(Beginning of Record set)

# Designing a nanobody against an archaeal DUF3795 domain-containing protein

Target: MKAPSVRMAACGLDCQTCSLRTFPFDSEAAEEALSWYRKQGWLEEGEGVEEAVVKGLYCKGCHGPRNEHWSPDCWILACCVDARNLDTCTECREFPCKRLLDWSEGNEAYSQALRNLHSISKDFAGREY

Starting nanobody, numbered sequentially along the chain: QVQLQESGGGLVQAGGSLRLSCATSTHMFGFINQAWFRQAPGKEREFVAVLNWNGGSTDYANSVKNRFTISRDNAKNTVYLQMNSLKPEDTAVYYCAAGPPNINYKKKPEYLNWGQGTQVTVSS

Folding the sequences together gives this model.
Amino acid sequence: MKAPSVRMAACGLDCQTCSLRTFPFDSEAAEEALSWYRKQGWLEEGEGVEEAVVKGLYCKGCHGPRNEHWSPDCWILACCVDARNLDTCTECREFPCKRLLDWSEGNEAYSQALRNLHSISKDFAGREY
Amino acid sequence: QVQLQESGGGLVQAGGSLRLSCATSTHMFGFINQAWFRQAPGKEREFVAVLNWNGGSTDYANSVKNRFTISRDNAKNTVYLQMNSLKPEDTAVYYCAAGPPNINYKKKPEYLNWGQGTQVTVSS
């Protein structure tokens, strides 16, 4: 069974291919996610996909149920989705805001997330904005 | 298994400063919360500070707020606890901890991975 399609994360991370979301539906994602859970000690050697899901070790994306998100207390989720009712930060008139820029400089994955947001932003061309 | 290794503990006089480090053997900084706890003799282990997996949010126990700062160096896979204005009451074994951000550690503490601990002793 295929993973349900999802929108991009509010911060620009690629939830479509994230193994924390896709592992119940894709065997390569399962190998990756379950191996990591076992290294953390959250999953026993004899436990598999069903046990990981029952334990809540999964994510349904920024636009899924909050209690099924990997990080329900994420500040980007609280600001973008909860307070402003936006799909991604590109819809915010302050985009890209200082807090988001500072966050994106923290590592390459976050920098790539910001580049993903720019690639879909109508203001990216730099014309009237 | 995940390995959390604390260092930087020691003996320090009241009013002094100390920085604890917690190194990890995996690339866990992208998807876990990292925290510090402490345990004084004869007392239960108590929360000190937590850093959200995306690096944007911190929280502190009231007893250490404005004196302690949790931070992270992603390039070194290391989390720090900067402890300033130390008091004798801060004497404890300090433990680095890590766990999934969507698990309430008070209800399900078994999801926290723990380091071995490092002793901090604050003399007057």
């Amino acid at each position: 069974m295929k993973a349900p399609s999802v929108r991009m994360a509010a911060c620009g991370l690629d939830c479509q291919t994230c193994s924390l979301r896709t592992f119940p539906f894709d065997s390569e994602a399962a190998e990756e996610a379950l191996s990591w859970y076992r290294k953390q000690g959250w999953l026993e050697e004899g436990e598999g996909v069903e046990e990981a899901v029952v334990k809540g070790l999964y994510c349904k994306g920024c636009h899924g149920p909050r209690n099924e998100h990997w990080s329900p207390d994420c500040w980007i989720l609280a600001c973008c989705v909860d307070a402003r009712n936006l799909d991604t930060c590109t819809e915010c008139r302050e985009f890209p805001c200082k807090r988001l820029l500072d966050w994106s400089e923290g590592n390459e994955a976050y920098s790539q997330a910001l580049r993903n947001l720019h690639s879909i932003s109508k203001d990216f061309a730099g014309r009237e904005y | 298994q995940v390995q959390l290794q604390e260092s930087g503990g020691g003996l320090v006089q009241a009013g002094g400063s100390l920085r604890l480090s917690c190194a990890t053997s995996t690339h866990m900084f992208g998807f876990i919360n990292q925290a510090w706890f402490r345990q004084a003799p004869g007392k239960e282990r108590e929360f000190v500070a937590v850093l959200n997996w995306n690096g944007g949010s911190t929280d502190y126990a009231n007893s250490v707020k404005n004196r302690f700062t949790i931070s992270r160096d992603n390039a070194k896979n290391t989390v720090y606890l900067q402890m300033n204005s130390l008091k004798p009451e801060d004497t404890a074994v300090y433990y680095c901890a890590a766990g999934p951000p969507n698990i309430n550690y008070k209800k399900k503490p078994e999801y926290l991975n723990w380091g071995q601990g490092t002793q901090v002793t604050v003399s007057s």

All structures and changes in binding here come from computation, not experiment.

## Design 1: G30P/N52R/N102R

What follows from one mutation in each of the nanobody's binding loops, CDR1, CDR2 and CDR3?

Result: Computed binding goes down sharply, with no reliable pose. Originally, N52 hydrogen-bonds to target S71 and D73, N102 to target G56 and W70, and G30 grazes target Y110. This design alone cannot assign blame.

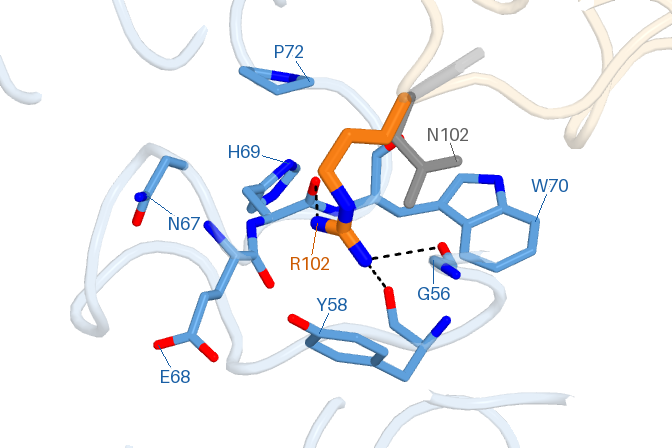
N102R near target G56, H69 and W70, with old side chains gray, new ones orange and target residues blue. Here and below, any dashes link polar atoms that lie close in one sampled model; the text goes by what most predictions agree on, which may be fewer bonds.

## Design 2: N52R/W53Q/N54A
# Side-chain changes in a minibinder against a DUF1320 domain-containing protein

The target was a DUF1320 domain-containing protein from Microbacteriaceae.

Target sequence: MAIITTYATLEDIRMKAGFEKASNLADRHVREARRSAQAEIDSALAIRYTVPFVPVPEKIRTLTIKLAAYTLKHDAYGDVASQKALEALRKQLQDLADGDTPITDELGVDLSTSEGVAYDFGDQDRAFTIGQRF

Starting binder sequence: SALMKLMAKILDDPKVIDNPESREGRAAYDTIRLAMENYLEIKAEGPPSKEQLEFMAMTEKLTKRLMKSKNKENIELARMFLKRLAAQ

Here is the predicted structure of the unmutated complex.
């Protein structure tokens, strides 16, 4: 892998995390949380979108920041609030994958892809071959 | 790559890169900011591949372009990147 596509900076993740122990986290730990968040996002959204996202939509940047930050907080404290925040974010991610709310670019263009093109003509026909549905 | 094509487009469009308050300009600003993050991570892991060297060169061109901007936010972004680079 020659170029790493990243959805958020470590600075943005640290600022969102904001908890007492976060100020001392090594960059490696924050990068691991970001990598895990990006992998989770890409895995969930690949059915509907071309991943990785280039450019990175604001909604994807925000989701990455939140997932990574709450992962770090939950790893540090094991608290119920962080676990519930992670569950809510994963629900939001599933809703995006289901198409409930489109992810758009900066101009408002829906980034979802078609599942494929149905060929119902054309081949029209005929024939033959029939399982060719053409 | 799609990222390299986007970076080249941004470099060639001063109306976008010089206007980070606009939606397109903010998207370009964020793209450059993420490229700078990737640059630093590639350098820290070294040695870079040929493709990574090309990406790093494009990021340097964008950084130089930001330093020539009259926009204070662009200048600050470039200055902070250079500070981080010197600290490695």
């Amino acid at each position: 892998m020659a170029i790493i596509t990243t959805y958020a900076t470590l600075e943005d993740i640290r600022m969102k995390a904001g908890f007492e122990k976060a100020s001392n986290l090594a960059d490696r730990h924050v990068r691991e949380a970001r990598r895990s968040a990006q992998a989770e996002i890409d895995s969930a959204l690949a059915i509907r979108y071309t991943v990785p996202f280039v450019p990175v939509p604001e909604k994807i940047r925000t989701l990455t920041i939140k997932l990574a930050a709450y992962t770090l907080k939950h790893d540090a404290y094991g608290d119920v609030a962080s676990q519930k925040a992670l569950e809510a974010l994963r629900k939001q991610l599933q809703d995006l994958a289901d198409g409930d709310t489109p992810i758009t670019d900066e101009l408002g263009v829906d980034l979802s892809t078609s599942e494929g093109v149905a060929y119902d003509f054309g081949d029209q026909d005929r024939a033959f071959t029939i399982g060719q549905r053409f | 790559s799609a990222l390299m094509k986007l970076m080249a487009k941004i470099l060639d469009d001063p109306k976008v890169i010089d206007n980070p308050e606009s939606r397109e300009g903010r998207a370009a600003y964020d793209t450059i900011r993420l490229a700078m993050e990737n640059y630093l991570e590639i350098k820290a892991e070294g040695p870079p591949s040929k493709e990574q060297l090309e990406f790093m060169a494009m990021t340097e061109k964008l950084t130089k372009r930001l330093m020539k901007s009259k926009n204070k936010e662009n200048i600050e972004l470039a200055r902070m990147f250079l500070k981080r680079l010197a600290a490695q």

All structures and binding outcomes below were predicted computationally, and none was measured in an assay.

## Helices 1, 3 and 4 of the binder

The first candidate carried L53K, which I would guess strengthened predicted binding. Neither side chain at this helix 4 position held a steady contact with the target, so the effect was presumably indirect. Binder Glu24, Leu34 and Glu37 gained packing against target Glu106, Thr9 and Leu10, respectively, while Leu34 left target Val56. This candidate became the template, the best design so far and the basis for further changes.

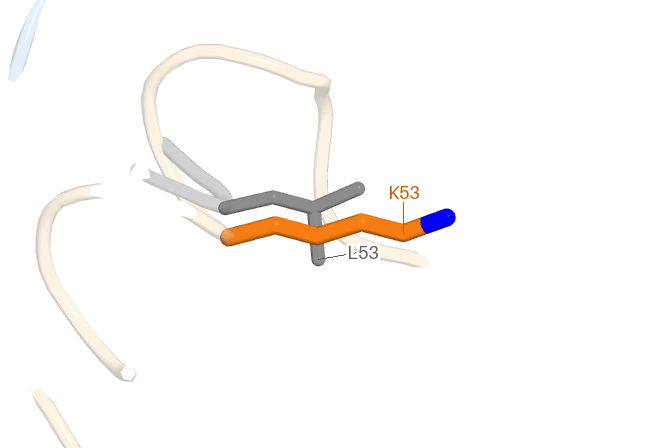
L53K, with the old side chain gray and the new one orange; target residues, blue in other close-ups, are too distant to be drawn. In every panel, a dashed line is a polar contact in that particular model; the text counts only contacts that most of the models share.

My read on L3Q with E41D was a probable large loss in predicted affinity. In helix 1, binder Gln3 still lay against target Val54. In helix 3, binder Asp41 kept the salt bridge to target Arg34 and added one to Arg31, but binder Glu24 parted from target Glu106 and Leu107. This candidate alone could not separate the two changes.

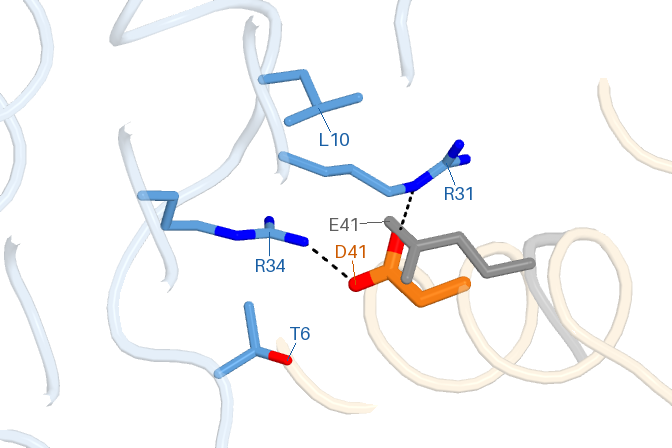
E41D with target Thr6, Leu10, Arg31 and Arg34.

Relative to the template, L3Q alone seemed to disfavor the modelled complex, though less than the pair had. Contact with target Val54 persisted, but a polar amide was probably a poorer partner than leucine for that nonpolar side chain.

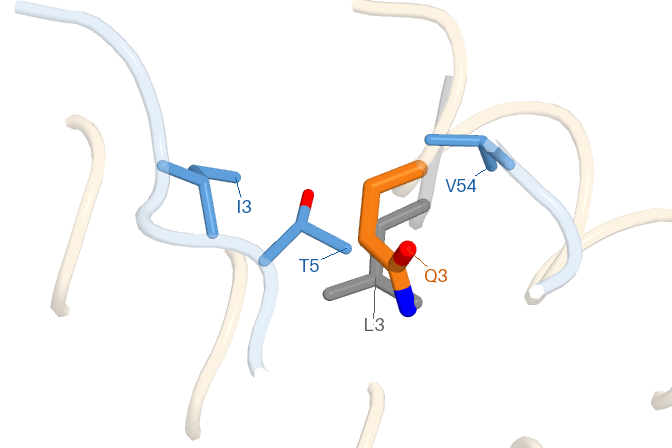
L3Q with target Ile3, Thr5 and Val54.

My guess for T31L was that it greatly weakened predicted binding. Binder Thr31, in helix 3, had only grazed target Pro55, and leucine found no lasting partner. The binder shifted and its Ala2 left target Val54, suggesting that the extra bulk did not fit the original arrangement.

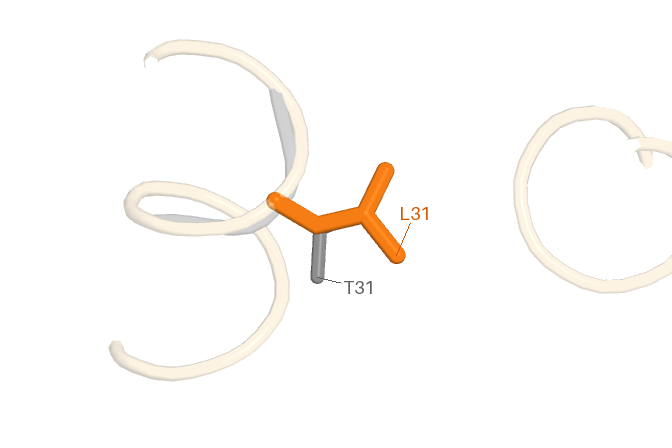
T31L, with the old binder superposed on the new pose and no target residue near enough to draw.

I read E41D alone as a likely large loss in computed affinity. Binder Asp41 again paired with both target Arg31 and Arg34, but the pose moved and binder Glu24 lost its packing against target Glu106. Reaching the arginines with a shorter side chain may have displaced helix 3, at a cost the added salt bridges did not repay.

(End of Record set)

● **Exercise requirements**:
For each line in the data that holds the word "only", copy the line.

● **Answer space**:
L53K, with the old side chain gray and the new one orange; target residues, blue in other close-ups, are too distant to be drawn. In every panel, a dashed line is a polar contact in that particular model; the text counts only contacts that most of the models share.
My guess for T31L was that it greatly weakened predicted binding. Binder Thr31, in helix 3, had only grazed target Pro55, and leucine found no lasting partner. The binder shifted and its Ala2 left target Val54, suggesting that the extra bulk did not fit the original arrangement.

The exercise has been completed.